Dr. Wedepohl is currently Archivist at The Warburg Institute in London, a
position she has held since 2006. She received her Ph.D from the University of
Hamburg in Art History in 2005 She is the author of In den glänzenden Reichen des ewigen
Himmels: Cappella del Perdono und Tempietto delle Muse im Herzogspalast
von Urbino ( München: Scaneg, 2009) and editor, with Davide Stimilli,
of Warburg’s “Per Monstra ad Sphaeram:” Sternglaube und
Bilddeutung: Vortrag in Gedenken an Franz Boll und andere Schriften 1923 bis
1925 (Munich and Hamburg, 2008).
She is the author of many articles on Warburg including,
most recently, “Wort und Bild: Aby Warburg als Sprachbildner,“ in Peter Kofler
(Ed.): Ekstatische Kunst - Besonnenes Wort. “Aby M. Warburg und die
Denkraeume der Besonnenheit, and Agitationsmittel für die Bearbeitung der
Ungelehrten: „Warburgs Reformationsstudien zwischen Kriegsbeobachtung,
historisch-kritischer Forschung und Verfolgungswahn,“ in: Gottfried Korff
(Ed.), Kasten 117. “Aby Warburg und der Aberglaube im Ersten
Weltkrieg.”
In this seminar Dr.

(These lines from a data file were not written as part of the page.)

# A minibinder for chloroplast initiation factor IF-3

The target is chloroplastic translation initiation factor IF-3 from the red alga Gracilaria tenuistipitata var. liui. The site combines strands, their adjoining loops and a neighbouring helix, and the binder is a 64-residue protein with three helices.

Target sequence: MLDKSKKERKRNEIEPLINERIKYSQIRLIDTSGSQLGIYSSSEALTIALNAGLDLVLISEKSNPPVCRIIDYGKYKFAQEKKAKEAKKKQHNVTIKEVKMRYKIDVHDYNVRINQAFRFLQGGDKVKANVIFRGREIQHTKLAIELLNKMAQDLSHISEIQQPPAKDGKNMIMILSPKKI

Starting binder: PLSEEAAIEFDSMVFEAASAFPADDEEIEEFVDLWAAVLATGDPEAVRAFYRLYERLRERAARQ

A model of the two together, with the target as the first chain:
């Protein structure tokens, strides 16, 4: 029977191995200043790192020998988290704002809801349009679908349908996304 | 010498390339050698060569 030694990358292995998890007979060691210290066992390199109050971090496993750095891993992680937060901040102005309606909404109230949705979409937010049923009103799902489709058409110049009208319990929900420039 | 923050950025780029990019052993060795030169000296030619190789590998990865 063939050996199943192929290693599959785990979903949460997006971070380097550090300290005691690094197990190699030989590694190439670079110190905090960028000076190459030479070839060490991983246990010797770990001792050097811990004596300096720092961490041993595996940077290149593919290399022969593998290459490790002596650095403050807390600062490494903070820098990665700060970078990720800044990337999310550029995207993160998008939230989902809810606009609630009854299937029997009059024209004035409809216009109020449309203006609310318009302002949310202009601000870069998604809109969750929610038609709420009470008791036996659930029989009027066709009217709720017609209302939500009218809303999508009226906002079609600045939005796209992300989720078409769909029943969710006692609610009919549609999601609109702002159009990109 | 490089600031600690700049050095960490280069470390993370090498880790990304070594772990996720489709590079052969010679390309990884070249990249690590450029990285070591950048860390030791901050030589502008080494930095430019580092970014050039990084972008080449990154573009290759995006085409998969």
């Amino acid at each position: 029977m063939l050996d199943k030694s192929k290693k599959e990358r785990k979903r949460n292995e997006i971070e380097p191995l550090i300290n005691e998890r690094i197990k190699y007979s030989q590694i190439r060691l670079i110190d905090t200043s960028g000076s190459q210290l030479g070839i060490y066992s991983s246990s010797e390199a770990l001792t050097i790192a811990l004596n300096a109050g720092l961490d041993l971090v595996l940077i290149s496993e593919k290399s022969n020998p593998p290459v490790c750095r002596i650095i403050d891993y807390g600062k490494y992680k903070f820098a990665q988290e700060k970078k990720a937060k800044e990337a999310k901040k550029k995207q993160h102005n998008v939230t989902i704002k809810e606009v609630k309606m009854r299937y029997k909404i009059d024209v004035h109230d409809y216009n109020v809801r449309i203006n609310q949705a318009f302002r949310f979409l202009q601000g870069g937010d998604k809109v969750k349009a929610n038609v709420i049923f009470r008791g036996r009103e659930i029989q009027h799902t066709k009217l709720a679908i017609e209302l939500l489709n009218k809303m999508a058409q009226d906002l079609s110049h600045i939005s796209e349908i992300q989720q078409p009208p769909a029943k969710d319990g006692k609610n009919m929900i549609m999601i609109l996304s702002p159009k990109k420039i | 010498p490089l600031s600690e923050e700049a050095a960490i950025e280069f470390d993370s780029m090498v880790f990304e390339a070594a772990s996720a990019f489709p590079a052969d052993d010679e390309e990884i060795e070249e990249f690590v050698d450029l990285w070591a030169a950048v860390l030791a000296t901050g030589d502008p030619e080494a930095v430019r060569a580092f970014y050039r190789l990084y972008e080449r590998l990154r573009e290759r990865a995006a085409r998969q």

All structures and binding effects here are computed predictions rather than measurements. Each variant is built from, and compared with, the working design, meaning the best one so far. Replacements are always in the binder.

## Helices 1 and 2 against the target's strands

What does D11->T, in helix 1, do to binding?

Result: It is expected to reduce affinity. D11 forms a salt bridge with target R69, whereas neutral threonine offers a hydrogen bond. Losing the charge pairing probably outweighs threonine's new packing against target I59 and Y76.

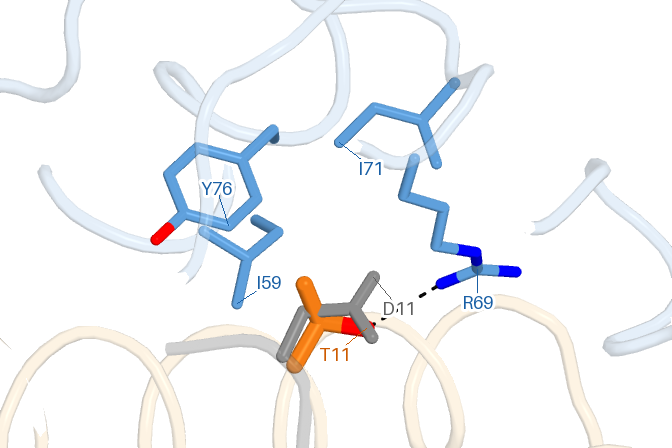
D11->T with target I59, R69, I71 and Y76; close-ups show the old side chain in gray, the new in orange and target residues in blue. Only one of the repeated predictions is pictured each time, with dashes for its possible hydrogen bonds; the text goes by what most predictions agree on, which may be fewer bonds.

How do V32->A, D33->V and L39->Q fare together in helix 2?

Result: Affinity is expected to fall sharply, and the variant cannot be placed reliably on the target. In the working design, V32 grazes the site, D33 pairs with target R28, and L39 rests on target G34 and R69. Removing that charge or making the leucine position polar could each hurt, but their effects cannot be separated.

Wedepohl will analyse three aspects of Aby Warburg’s much
discussed Mnemosyne project, which was conceived in 1924, and left unfinished
when the art and cultural historian died on 26 October 1929: its ideological
origin, its genesis, and its aims. The picture-atlas – Warburg’s opus magnum –
has often been misunderstood as a purely ‘visual’ product: as self-explaining
constellations of images, arranged in an almost artistic fashion. Yet, the
well-known picture-boards owe their design to the preliminary status of the
project, and Warburg was determined to publish a substantial commentary. Of the
envisaged accompanying texts only a drafted introduction to the atlas has come
down to us. Other explanations and statements can be gleaned from dispersed
records, in which Warburg addresses certain aspects of the project or
formulates his notions about the psychology of human perception (in Warburg’s
terms “orientation”) and expression in general. Among the sources for
interpreting the picture-atlas are hundreds of folio sheets with notes:
keywords or highly condensed aphorisms in Warburg’s characteristic, idiosyncratic
shorthand. She shall use these mostly unpublished writings in order to shed
some light on the little-researched period of conceiving the atlas, intended as
both a summary of the scholar’s work, and a theoretical base for the earlier
case studies. Additionally, the picture-atlas as a didactic medium in its own
right, common as an instructional aid around 1900, will be discussed. Finally a
case study will demonstrate how Warburg developed his ideas and how he used
reproductions of artefacts to highlight his line of thought, which aimed at
nothing less than a new cultural theory.